Description of the task:
Among the entries below, find the lines with the word "together" and copy them.

-------- Material for this task

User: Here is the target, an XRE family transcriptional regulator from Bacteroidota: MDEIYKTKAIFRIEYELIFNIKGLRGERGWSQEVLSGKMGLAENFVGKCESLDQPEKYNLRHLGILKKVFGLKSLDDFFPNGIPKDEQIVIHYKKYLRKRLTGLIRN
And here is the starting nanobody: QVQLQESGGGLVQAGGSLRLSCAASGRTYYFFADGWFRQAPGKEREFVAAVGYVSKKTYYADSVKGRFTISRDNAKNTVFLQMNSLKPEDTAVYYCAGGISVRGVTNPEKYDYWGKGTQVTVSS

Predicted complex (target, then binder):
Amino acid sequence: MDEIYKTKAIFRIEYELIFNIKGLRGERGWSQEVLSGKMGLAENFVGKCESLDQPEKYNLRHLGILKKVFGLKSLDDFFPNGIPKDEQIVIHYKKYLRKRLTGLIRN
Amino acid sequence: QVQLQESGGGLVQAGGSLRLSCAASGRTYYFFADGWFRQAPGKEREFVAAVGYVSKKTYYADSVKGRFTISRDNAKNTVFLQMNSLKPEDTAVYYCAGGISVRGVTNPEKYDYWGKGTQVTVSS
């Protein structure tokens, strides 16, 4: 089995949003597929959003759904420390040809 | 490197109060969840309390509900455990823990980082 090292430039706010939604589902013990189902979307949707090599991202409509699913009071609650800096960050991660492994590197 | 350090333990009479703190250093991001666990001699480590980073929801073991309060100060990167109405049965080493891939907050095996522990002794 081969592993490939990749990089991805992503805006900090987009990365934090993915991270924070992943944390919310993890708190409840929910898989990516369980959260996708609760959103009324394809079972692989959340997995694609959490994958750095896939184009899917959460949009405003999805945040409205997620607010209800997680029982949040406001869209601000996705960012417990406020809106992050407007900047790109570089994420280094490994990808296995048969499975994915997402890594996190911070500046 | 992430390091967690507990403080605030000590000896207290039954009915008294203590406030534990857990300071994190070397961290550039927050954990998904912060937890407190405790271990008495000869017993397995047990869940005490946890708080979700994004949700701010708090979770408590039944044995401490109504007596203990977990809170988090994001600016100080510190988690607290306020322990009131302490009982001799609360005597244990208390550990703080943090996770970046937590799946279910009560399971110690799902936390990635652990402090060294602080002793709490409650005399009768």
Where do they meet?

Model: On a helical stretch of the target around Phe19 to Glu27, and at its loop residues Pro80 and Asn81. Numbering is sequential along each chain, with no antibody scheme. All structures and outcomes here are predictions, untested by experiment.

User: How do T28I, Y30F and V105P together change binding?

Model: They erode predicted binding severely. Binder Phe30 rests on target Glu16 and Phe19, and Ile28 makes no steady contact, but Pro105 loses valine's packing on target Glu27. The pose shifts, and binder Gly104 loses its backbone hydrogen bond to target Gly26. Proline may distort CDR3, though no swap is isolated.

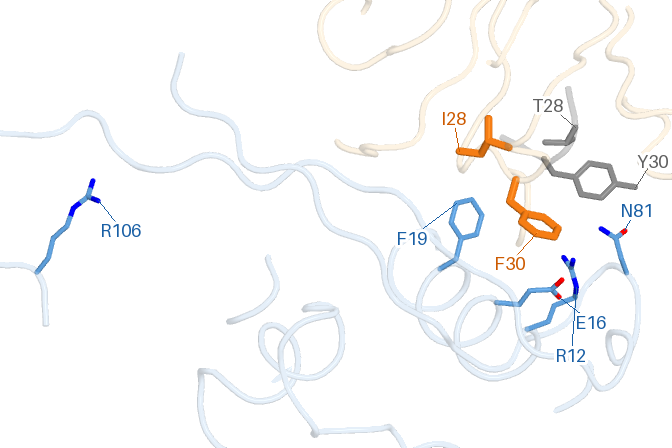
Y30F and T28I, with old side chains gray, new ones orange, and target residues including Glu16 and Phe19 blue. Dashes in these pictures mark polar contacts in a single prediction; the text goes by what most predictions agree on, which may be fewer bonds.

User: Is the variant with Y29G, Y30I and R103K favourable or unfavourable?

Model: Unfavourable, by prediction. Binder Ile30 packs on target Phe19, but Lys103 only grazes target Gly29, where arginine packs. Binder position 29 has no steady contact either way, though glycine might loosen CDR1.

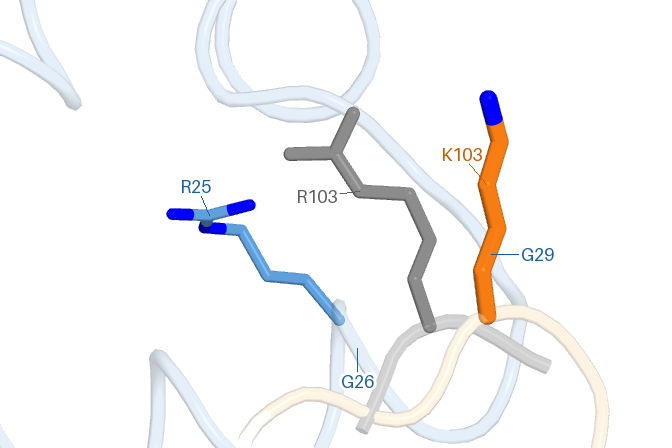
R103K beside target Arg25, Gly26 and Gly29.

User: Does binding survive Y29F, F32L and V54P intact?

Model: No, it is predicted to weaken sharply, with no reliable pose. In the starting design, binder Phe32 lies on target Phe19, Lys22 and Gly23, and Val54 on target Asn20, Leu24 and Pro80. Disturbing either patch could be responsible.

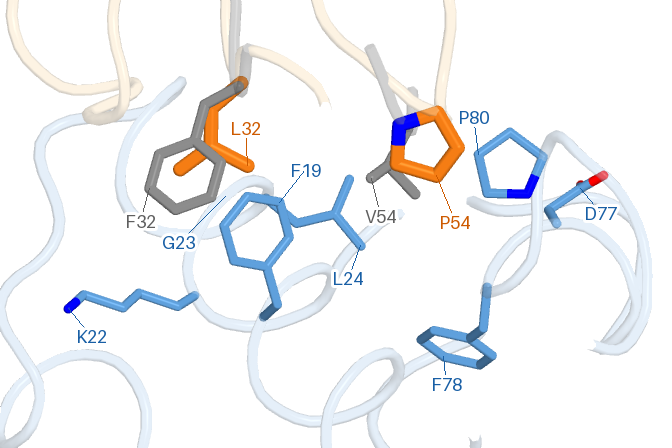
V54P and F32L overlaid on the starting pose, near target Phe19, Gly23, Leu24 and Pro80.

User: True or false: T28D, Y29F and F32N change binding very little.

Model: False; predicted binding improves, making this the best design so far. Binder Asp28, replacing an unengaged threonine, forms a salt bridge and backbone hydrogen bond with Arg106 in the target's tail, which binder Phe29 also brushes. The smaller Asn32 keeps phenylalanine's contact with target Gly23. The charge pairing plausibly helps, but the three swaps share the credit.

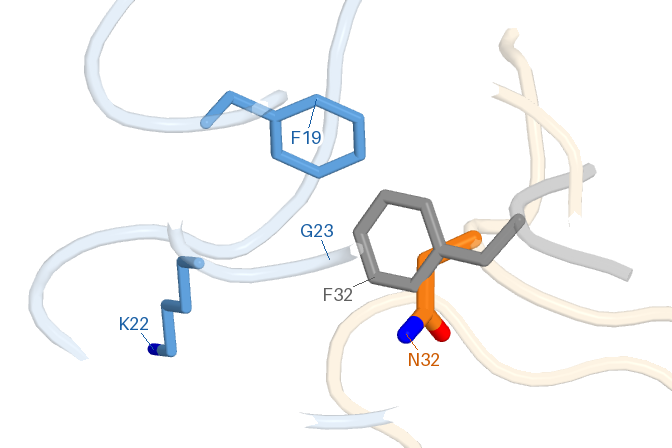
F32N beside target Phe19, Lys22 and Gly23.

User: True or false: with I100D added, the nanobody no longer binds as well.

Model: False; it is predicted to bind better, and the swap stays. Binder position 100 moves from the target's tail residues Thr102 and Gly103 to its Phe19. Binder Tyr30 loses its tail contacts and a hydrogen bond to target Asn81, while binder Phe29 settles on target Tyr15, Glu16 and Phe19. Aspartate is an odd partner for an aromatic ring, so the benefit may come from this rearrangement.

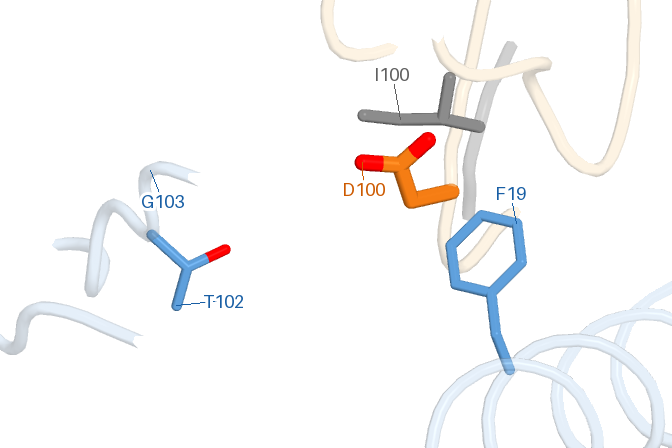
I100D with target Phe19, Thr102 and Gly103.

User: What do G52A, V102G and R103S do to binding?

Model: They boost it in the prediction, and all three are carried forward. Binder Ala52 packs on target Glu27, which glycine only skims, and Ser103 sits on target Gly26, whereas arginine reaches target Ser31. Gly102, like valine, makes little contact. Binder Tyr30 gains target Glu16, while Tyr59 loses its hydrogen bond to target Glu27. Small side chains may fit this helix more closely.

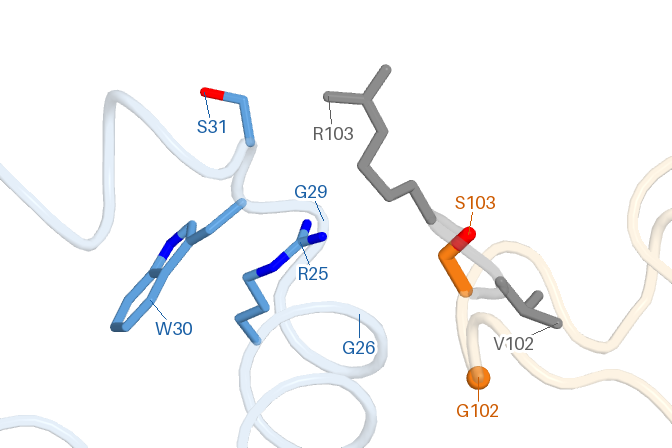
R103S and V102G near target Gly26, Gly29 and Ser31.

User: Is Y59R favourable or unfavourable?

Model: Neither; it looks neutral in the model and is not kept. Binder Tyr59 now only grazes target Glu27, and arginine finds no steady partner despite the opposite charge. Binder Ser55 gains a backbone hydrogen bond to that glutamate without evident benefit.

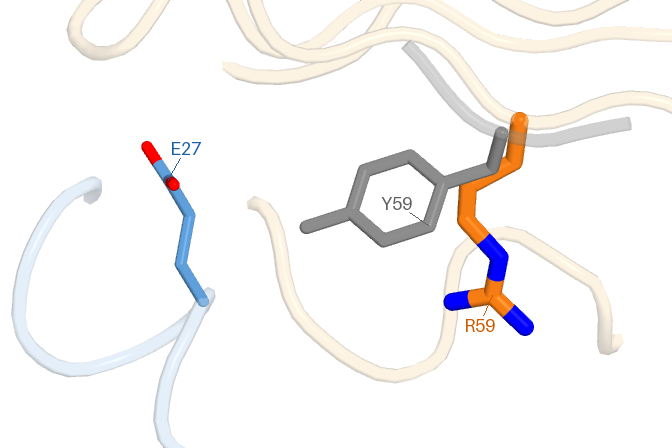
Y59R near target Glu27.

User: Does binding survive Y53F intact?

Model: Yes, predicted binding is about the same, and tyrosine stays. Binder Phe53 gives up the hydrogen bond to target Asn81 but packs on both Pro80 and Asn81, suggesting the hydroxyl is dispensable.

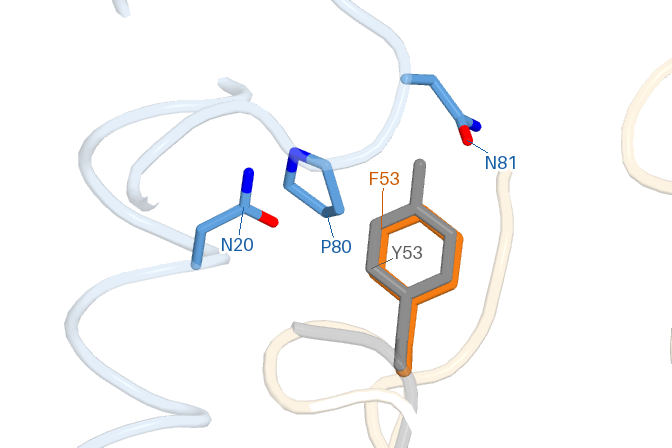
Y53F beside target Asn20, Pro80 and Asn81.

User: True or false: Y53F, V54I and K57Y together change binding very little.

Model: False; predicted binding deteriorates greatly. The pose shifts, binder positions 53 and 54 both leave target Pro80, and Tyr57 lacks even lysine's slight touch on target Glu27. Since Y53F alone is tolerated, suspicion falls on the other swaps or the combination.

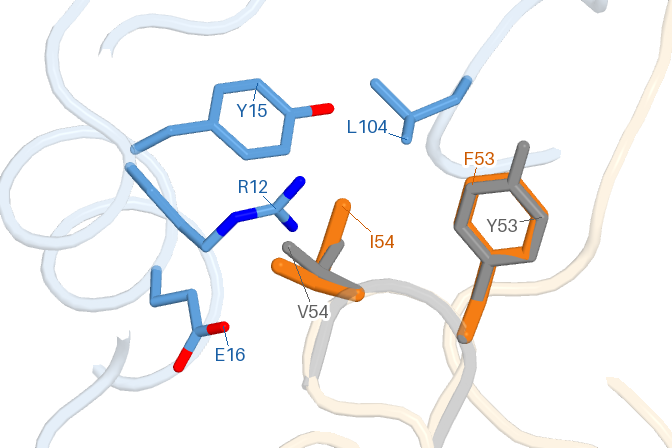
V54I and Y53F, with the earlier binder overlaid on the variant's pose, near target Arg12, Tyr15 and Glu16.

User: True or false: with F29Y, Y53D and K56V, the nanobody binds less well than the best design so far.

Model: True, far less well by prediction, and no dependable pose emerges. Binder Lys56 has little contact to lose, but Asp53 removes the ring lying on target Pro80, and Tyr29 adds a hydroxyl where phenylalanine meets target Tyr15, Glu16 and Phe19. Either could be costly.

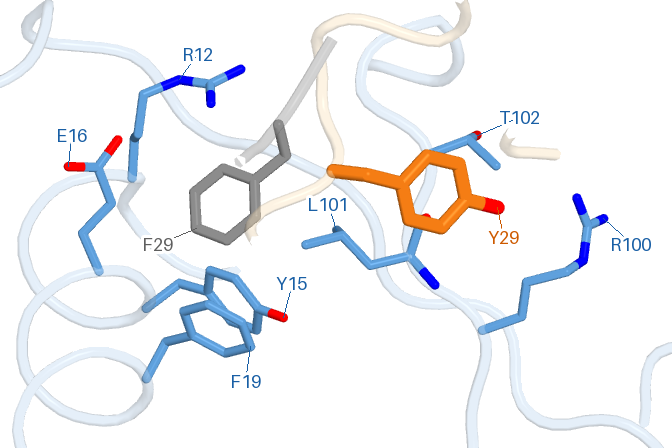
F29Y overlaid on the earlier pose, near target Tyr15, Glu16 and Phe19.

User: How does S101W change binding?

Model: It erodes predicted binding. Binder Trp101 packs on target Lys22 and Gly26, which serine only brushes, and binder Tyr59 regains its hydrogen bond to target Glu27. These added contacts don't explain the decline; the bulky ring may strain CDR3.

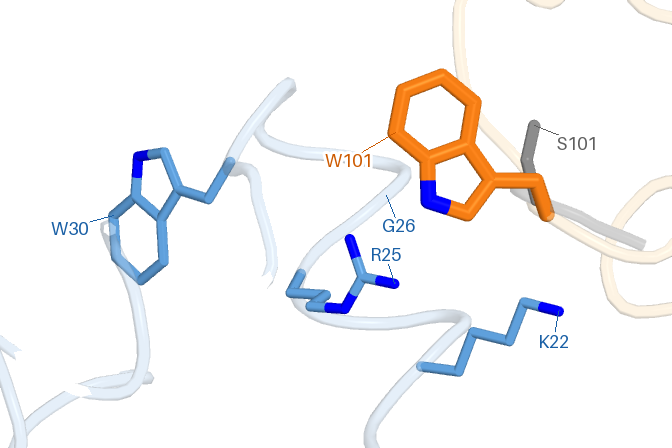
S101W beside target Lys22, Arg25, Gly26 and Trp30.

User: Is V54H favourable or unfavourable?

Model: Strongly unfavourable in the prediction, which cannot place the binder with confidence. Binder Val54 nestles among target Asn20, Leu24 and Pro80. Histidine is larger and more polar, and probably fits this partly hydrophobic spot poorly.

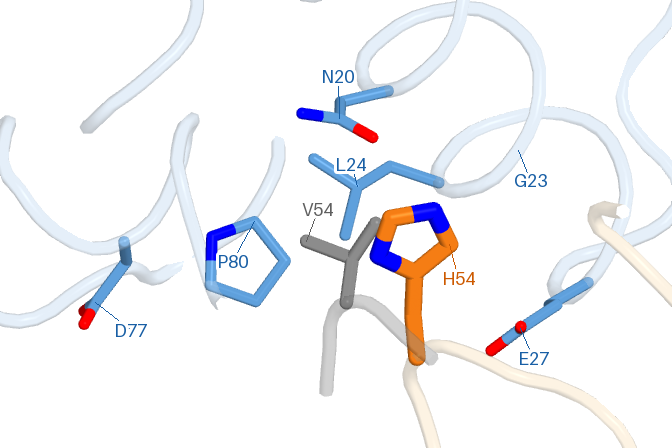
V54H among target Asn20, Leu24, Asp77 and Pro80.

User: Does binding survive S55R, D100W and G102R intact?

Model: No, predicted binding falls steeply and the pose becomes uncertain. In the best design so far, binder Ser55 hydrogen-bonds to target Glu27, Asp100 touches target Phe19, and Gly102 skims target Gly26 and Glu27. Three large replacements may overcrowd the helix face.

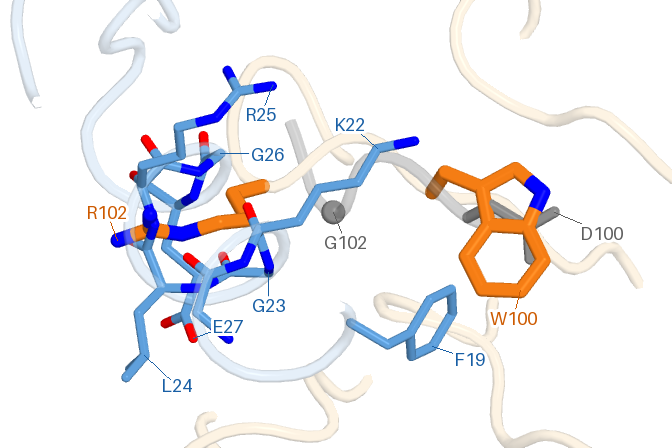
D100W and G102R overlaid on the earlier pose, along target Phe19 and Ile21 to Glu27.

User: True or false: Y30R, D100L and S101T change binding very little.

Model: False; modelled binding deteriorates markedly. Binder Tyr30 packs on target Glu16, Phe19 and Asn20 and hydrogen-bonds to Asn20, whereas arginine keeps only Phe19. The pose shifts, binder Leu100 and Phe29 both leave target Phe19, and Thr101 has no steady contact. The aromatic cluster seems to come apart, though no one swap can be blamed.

----------------

Response to this task:
User: How do T28I, Y30F and V105P together change binding?
User: True or false: Y53F, V54I and K57Y together change binding very little.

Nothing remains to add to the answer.